Problem statement:
Select from the data all lines with the word "laid".
### The input
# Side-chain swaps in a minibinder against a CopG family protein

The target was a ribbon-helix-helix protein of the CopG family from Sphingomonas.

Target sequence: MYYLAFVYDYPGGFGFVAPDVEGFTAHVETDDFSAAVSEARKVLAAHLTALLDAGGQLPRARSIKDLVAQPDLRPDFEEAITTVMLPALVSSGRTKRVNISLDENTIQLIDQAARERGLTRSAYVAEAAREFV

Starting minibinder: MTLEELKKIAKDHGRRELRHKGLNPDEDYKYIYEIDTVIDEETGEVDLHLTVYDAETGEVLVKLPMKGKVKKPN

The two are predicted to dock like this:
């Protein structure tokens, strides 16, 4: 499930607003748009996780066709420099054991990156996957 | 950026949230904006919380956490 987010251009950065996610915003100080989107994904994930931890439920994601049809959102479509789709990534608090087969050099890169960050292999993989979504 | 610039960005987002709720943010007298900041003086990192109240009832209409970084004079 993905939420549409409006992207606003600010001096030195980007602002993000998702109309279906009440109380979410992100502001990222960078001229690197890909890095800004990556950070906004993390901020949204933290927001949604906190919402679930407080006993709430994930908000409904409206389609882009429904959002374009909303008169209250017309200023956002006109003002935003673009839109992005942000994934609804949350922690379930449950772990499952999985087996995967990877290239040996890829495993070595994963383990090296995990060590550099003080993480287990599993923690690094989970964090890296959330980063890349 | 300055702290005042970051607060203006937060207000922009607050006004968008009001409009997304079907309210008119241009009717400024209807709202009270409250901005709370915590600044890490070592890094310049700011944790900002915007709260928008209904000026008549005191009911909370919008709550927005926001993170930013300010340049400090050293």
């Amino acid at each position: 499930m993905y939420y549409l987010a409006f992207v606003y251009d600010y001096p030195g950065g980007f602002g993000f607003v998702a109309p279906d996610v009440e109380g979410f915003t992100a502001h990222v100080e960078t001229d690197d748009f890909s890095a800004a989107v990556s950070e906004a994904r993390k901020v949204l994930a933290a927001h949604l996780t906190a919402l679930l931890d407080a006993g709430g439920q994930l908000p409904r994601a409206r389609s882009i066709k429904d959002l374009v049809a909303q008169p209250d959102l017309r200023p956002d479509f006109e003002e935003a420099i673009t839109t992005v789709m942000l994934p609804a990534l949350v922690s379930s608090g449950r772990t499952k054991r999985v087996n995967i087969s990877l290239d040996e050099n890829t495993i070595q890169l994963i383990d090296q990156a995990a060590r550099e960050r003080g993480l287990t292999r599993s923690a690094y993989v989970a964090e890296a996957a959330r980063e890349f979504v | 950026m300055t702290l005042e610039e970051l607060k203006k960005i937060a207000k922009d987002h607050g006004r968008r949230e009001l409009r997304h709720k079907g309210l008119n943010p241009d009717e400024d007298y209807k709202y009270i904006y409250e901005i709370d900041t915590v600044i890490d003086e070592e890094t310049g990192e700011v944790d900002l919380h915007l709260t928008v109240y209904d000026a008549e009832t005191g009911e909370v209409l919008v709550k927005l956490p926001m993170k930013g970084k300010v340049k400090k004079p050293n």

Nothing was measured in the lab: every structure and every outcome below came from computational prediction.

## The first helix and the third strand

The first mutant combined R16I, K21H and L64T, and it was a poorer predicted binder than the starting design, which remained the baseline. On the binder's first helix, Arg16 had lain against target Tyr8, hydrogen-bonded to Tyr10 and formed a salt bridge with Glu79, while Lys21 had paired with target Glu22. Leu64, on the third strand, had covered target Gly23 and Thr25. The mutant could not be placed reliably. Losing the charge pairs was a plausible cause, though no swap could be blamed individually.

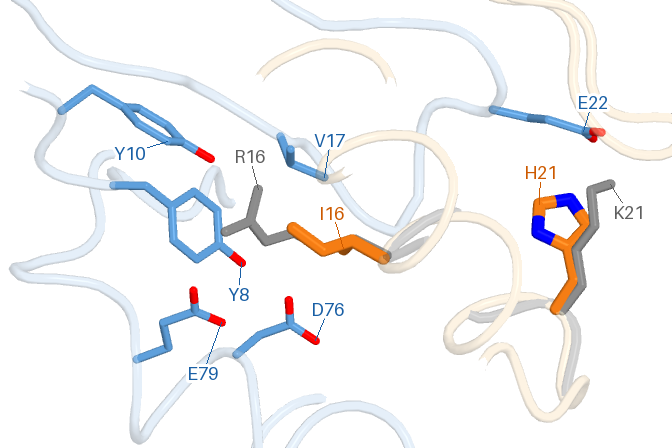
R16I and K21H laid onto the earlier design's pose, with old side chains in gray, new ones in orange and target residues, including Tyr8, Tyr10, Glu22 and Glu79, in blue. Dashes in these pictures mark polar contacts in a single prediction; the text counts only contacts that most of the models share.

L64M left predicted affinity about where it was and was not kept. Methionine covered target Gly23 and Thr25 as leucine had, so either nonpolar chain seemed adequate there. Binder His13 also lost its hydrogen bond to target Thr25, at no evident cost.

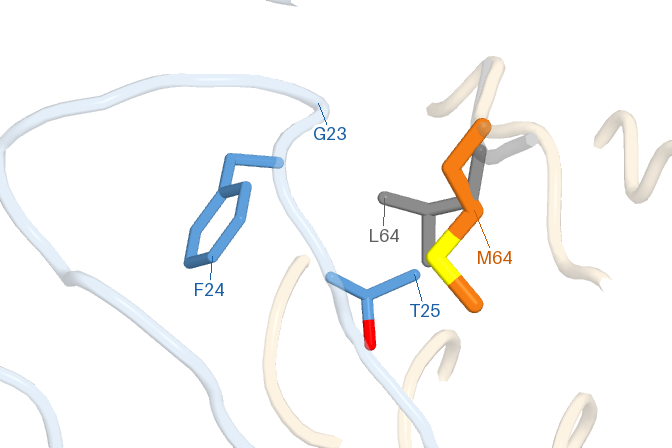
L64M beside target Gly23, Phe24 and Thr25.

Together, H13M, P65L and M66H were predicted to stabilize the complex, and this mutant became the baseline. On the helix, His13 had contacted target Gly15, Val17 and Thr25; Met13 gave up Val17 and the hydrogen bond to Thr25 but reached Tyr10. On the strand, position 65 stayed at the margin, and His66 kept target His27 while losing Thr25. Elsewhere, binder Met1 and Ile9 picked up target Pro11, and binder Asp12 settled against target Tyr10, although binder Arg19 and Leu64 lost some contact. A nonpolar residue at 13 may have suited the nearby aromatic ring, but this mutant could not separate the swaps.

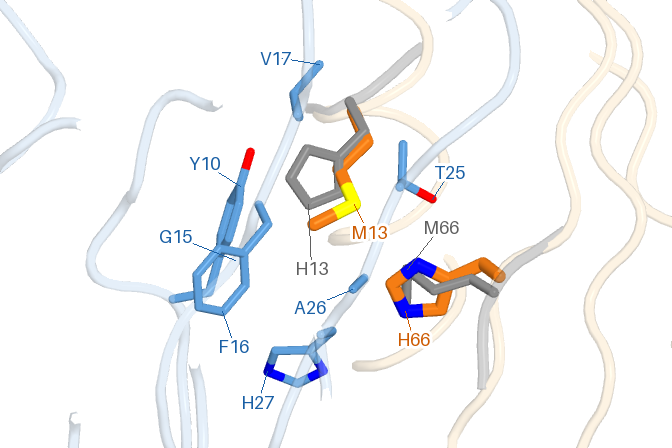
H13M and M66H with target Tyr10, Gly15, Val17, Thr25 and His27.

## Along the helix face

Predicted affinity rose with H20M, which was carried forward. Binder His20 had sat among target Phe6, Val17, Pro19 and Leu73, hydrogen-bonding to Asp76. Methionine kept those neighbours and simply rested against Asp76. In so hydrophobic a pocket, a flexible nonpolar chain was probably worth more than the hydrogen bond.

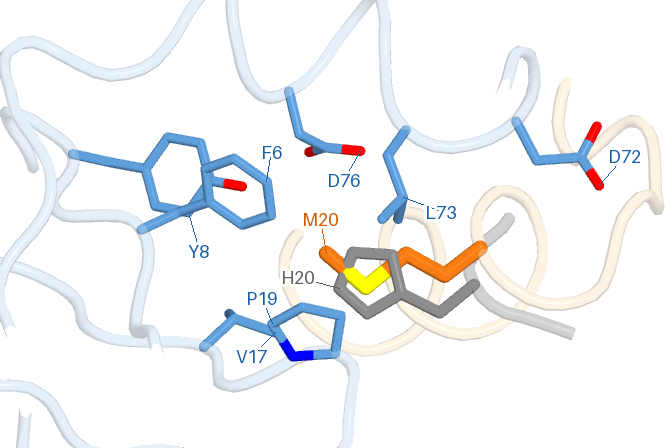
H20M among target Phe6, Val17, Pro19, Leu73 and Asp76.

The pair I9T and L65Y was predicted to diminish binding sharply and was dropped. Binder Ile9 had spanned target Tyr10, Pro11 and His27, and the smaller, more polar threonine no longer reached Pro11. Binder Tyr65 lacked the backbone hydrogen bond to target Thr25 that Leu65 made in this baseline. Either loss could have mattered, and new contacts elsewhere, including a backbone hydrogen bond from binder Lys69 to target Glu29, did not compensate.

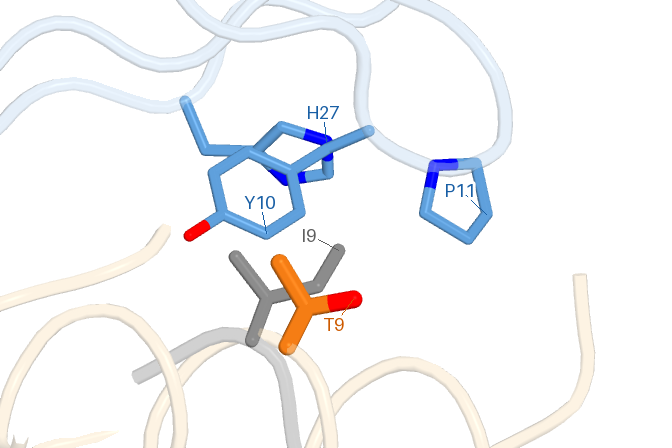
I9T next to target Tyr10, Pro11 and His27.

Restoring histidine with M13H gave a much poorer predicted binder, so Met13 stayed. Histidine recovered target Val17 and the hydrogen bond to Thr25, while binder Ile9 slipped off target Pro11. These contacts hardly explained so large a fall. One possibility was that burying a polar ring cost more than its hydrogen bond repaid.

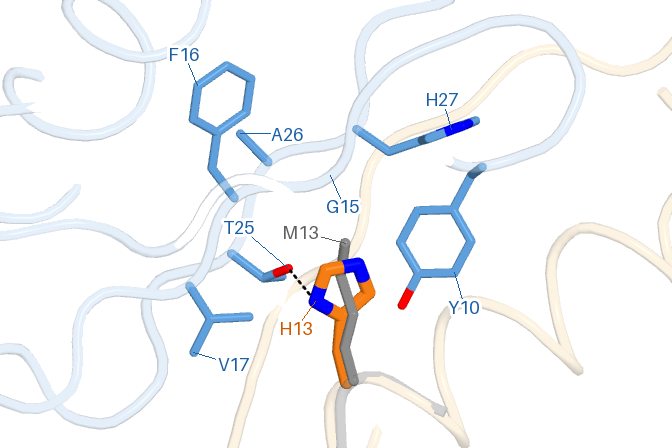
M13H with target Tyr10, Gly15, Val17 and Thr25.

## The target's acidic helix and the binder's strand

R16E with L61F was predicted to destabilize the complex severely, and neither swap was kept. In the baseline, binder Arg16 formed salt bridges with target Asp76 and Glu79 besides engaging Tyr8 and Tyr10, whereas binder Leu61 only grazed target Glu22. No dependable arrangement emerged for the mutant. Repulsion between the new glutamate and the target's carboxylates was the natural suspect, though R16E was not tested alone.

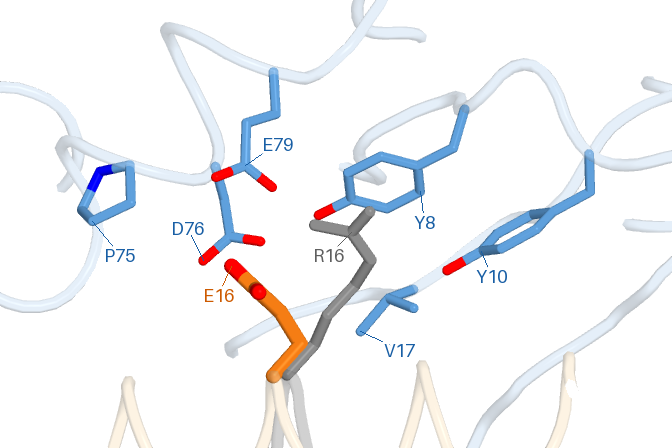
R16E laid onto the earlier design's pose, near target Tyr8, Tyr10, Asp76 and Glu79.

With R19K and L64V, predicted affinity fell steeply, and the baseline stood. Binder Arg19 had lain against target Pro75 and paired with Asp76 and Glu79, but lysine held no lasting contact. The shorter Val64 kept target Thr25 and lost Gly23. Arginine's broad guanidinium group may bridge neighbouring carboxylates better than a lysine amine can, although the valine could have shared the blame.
######
Answer section:
R16I and K21H laid onto the earlier design's pose, with old side chains in gray, new ones in orange and target residues, including Tyr8, Tyr10, Glu22 and Glu79, in blue. Dashes in these pictures mark polar contacts in a single prediction; the text counts only contacts that most of the models share.
R16E laid onto the earlier design's pose, near target Tyr8, Tyr10, Asp76 and Glu79.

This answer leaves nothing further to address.